__Dataset records__

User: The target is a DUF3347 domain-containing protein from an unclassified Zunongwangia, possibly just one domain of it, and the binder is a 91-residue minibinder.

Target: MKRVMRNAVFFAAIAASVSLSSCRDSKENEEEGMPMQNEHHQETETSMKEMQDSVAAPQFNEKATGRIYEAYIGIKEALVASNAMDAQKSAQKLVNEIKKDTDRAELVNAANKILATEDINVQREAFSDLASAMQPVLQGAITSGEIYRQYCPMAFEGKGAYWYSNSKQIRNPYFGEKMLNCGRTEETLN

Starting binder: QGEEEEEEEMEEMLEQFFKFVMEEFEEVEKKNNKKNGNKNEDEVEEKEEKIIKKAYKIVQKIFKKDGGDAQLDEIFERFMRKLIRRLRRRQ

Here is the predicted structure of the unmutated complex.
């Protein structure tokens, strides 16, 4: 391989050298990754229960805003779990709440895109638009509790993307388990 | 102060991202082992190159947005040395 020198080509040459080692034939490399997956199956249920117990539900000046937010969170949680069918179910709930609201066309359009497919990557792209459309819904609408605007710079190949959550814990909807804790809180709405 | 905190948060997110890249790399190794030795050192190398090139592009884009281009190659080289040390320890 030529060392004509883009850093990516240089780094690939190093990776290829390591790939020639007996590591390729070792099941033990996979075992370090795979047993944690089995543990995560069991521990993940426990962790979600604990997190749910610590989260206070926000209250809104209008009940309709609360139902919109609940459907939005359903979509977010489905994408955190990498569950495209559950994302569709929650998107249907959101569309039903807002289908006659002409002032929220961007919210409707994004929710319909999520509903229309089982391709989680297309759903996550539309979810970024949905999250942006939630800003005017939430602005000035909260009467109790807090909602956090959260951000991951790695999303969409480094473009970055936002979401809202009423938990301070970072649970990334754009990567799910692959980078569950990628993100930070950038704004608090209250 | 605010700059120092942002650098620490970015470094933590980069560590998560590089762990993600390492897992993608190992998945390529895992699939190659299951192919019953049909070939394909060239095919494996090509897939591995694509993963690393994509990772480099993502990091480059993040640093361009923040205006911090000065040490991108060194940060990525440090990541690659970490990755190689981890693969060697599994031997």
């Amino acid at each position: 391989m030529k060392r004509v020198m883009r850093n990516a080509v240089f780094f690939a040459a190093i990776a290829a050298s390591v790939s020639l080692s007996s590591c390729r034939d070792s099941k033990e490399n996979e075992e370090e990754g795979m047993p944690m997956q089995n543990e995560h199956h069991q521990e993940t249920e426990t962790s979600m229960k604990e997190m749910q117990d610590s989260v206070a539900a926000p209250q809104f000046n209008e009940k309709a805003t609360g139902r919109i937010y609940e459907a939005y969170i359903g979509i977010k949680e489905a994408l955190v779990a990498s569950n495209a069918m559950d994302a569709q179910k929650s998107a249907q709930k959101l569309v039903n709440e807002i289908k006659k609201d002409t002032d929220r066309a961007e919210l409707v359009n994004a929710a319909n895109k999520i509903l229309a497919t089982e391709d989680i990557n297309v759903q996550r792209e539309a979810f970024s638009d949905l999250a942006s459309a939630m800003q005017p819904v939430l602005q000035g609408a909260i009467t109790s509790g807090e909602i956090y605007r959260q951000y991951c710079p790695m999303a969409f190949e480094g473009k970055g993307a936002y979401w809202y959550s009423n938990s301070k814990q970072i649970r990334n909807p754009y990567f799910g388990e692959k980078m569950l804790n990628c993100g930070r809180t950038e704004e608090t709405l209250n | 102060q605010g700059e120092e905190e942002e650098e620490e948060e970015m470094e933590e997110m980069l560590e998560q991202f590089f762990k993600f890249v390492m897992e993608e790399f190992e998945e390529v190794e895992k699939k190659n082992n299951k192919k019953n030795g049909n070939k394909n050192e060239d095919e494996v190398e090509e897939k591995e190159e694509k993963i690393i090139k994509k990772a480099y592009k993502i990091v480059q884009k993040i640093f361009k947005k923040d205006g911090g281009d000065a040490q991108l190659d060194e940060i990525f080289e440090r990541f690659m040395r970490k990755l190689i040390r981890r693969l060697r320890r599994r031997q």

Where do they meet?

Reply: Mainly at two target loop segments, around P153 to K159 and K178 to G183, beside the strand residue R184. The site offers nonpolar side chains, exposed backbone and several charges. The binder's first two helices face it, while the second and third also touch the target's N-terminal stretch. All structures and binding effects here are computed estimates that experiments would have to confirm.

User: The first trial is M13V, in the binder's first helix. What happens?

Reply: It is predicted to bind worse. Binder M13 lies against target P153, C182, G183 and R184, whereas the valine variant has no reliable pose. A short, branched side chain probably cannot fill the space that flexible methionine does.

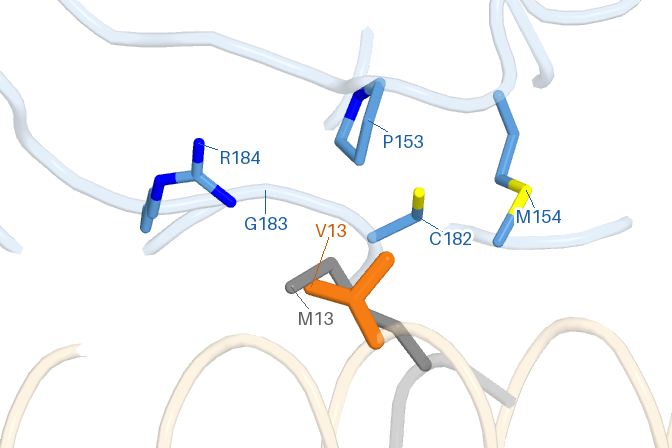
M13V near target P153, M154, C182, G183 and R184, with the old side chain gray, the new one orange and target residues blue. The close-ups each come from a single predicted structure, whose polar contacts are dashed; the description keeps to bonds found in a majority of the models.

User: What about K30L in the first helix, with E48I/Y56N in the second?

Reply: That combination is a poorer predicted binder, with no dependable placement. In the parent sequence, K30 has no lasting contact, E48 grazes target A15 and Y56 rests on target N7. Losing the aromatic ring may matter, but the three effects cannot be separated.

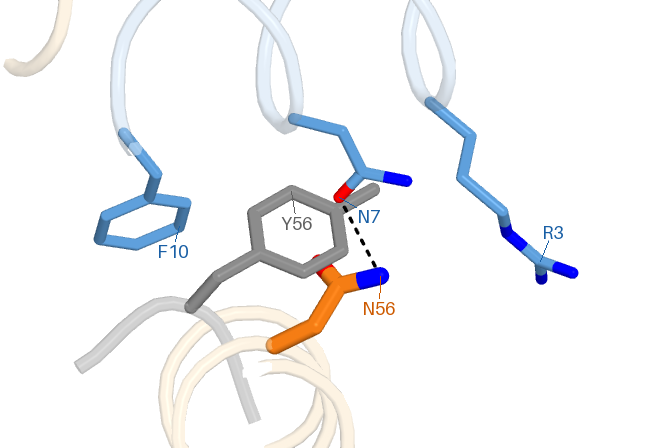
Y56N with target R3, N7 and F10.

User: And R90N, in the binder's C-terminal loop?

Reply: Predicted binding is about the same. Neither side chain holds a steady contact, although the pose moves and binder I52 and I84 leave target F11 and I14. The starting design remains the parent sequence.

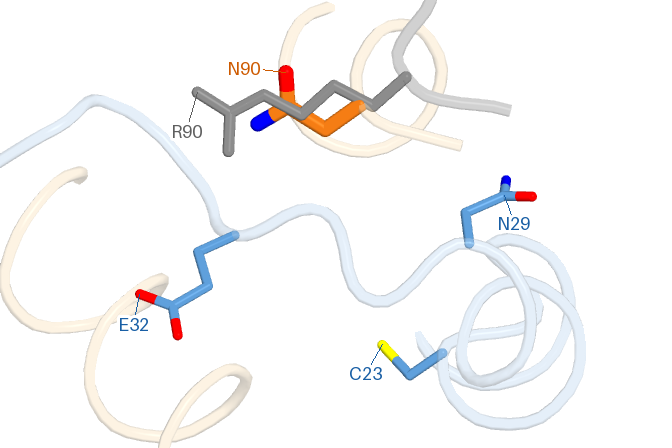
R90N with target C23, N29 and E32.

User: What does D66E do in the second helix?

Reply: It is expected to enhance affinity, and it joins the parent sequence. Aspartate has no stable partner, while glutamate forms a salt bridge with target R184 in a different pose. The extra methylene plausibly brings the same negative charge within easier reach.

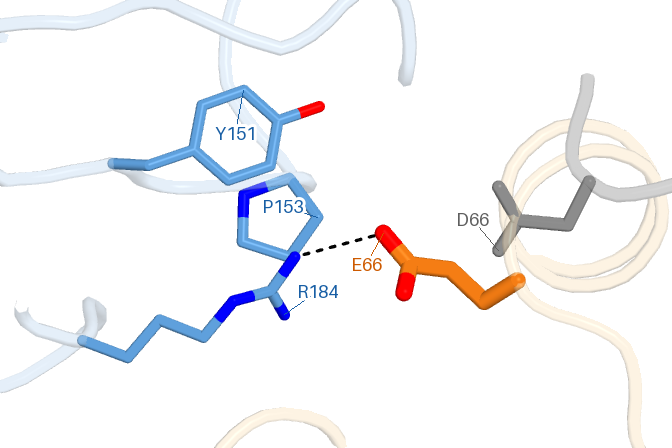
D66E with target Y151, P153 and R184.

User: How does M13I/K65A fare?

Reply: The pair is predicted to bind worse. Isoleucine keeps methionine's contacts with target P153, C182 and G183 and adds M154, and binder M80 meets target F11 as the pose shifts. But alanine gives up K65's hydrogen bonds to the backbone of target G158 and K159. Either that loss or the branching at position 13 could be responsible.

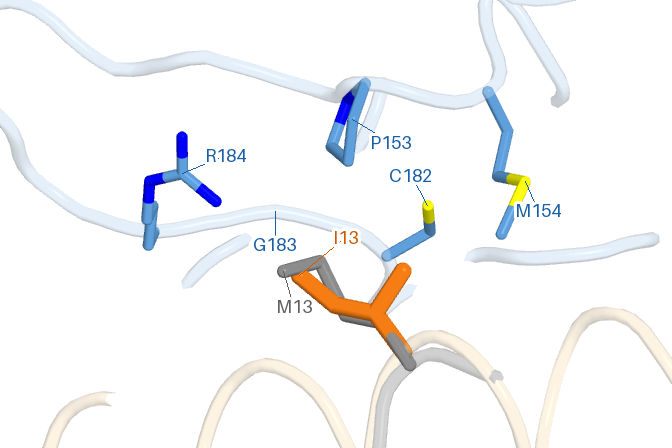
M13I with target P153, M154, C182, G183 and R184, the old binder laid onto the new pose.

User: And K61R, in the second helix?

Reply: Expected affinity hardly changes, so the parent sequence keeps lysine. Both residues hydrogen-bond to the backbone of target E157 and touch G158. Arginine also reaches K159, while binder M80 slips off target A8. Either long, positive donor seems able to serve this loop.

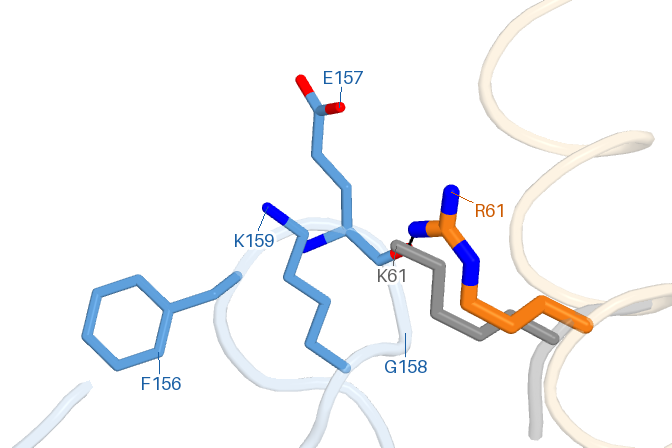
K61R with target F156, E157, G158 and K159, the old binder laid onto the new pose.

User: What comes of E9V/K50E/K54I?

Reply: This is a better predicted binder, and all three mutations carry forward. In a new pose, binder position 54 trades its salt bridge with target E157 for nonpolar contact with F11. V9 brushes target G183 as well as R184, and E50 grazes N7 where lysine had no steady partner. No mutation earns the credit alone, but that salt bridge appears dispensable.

__What the task asks__
Copy, with no alteration, the line that contains "User: What comes of E9V/K50E/K54I?" and each remaining line of the listing above.

__Solution for this task__
User: What comes of E9V/K50E/K54I?

Reply: This is a better predicted binder, and all three mutations carry forward. In a new pose, binder position 54 trades its salt bridge with target E157 for nonpolar contact with F11. V9 brushes target G183 as well as R184, and E50 grazes N7 where lysine had no steady partner. No mutation earns the credit alone, but that salt bridge appears dispensable.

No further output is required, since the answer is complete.